▶ _TASK DESCRIPTION_
Go through the records below line by line, counting those that contain the word "phenylalanine"; answer with the count only.

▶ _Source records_
-*-*-

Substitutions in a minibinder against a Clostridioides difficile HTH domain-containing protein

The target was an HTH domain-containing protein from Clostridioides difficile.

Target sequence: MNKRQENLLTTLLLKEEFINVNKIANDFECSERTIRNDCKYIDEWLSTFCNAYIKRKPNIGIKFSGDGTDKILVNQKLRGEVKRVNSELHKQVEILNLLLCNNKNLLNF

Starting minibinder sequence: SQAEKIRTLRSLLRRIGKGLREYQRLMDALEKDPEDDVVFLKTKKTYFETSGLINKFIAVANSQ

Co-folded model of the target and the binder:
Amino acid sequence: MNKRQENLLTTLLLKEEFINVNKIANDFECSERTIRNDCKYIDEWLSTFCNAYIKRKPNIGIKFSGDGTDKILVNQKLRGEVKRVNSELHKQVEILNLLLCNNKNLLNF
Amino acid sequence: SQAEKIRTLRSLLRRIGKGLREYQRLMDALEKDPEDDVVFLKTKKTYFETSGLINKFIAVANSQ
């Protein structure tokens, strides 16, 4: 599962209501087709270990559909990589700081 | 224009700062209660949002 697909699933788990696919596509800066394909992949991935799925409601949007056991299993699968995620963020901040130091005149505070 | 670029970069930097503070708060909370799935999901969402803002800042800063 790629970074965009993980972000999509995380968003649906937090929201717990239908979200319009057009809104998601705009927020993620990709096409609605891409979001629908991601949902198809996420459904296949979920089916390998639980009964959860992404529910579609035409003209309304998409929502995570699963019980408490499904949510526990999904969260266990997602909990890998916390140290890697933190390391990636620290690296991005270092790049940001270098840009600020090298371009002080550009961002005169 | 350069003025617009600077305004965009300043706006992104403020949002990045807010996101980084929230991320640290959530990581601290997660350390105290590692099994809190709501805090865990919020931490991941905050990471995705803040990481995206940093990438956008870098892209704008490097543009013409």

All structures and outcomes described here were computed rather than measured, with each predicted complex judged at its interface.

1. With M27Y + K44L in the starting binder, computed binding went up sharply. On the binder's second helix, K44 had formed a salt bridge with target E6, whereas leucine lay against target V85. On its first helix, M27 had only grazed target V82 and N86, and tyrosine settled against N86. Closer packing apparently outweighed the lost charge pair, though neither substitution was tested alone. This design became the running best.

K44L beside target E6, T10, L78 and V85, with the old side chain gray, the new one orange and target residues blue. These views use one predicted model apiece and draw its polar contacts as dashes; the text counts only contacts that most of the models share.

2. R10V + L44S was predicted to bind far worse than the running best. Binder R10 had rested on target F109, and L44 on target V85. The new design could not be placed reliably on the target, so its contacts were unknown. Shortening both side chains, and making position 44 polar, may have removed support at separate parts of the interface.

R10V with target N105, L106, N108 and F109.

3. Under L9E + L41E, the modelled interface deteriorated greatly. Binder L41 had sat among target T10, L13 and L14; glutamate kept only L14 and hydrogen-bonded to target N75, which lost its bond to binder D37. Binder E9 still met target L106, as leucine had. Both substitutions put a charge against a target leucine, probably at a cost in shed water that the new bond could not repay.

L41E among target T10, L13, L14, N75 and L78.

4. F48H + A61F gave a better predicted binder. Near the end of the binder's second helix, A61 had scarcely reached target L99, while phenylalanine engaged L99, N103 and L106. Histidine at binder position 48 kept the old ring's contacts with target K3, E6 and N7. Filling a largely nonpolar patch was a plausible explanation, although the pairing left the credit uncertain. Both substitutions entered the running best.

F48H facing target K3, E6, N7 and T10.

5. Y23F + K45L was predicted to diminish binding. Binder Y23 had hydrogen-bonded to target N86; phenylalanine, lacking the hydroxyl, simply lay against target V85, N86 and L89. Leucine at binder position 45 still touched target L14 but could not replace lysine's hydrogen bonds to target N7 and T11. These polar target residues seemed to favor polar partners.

-*-*-

▶ _ANSWER TO THIS TASK_
2